→ **Exercise input**:
============================================================
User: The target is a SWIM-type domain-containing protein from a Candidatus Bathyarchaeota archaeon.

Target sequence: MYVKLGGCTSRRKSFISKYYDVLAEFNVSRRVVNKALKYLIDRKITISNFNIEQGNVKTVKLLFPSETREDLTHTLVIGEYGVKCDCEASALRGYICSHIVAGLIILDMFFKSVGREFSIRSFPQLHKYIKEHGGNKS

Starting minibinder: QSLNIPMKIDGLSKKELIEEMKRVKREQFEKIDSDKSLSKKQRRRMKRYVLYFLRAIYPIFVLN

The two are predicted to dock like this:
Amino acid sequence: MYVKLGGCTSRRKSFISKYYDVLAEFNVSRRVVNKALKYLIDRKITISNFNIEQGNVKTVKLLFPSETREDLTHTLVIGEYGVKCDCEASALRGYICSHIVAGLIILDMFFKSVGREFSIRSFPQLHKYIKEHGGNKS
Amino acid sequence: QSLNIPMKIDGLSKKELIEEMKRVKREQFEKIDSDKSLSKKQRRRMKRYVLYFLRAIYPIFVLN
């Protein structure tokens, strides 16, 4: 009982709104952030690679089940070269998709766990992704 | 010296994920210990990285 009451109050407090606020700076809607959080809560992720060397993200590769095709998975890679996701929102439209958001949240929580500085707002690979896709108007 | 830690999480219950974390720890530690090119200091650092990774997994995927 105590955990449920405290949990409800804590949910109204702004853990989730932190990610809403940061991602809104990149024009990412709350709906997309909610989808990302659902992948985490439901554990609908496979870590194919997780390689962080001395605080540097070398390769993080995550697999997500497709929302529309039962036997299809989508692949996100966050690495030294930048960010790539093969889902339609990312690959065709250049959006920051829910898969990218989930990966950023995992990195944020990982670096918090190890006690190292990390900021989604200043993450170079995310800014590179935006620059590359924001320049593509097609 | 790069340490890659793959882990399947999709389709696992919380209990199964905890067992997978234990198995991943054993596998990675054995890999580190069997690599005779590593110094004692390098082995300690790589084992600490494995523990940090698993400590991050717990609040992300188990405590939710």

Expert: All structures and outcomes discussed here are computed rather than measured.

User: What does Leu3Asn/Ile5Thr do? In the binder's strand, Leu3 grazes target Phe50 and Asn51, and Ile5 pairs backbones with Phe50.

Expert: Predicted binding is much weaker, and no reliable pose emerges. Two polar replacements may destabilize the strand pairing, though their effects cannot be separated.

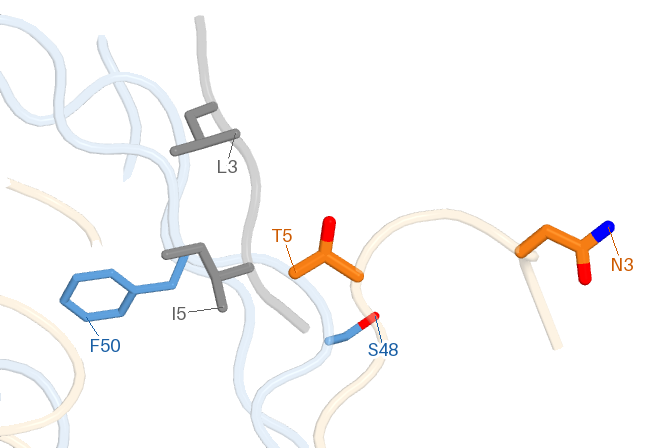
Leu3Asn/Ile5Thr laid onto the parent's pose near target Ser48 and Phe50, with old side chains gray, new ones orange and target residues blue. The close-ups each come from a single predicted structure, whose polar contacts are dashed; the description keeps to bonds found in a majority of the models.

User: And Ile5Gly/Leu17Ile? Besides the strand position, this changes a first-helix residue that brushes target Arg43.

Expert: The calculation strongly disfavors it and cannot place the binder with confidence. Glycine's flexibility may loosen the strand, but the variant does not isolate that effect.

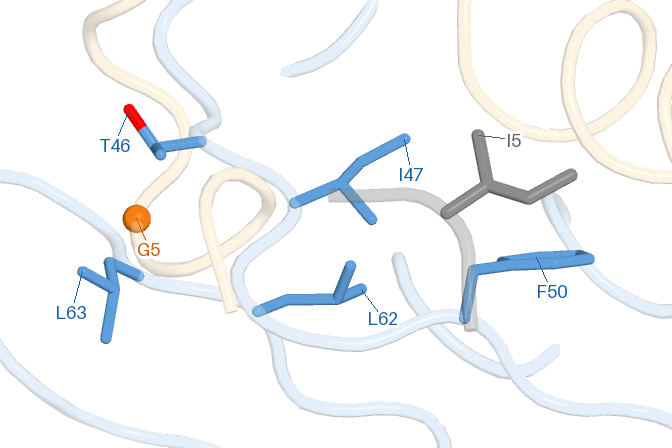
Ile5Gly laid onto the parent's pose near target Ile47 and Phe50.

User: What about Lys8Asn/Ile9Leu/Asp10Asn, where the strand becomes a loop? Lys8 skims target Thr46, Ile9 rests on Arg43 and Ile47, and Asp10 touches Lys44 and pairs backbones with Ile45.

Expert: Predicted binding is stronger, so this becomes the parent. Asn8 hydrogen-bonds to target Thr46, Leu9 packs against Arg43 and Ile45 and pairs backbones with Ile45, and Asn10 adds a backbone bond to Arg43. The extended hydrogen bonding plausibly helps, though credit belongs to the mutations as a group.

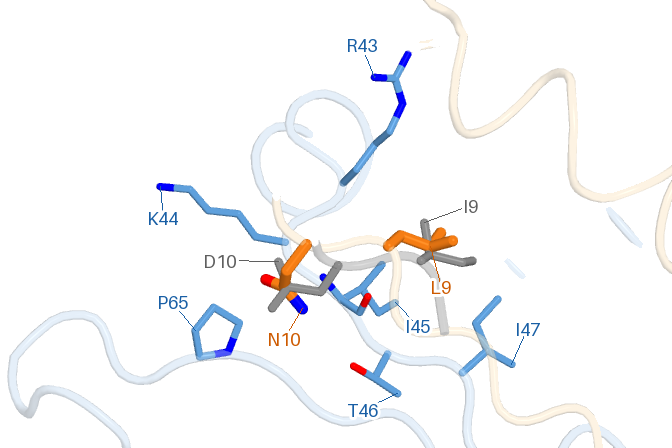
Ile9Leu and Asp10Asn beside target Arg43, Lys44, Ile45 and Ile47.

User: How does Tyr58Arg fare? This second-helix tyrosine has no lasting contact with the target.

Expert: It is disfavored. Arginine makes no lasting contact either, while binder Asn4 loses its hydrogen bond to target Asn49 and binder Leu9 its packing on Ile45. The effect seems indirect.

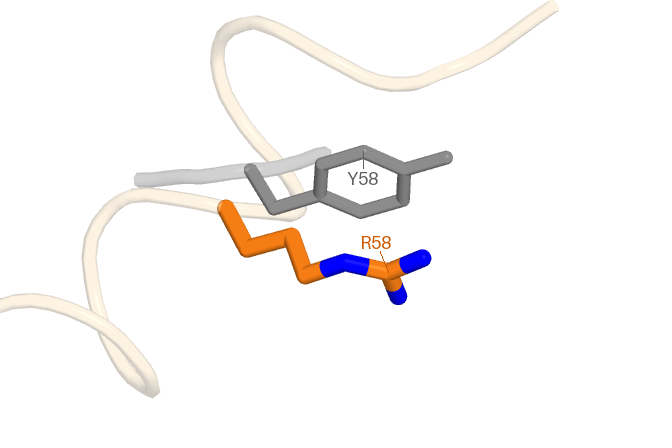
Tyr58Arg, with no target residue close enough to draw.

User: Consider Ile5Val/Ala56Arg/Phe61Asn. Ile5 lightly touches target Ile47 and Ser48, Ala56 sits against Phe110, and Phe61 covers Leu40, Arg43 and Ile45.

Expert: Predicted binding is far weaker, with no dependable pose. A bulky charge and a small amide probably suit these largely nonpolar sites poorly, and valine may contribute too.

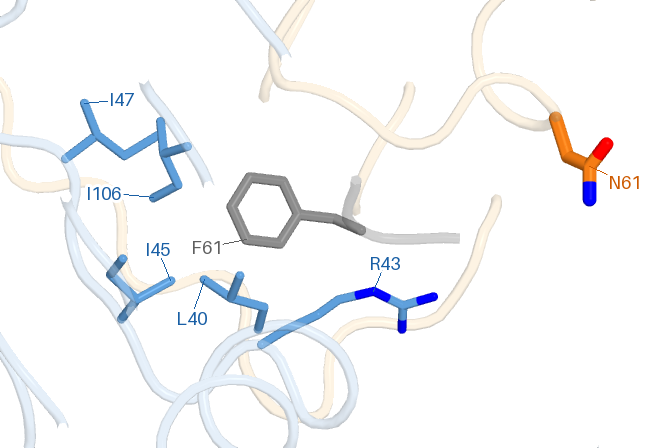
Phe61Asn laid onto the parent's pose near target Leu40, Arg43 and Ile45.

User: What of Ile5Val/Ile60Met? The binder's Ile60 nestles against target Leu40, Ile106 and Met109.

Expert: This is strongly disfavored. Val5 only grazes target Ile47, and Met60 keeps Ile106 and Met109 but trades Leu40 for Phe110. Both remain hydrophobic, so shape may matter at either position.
============================================================
→ **Directions for this task**: Of the entries above, print exactly those lines that run from the one containing "User: How does" through the last line, excluding any pictures.

→ **Exercise solution**:
User: How does Tyr58Arg fare? This second-helix tyrosine has no lasting contact with the target.

Expert: It is disfavored. Arginine makes no lasting contact either, while binder Asn4 loses its hydrogen bond to target Asn49 and binder Leu9 its packing on Ile45. The effect seems indirect.

Tyr58Arg, with no target residue close enough to draw.

User: Consider Ile5Val/Ala56Arg/Phe61Asn. Ile5 lightly touches target Ile47 and Ser48, Ala56 sits against Phe110, and Phe61 covers Leu40, Arg43 and Ile45.

Expert: Predicted binding is far weaker, with no dependable pose. A bulky charge and a small amide probably suit these largely nonpolar sites poorly, and valine may contribute too.

Phe61Asn laid onto the parent's pose near target Leu40, Arg43 and Ile45.

User: What of Ile5Val/Ile60Met? The binder's Ile60 nestles against target Leu40, Ile106 and Met109.

Expert: This is strongly disfavored. Val5 only grazes target Ile47, and Met60 keeps Ile106 and Met109 but trades Leu40 for Phe110. Both remain hydrophobic, so shape may matter at either position.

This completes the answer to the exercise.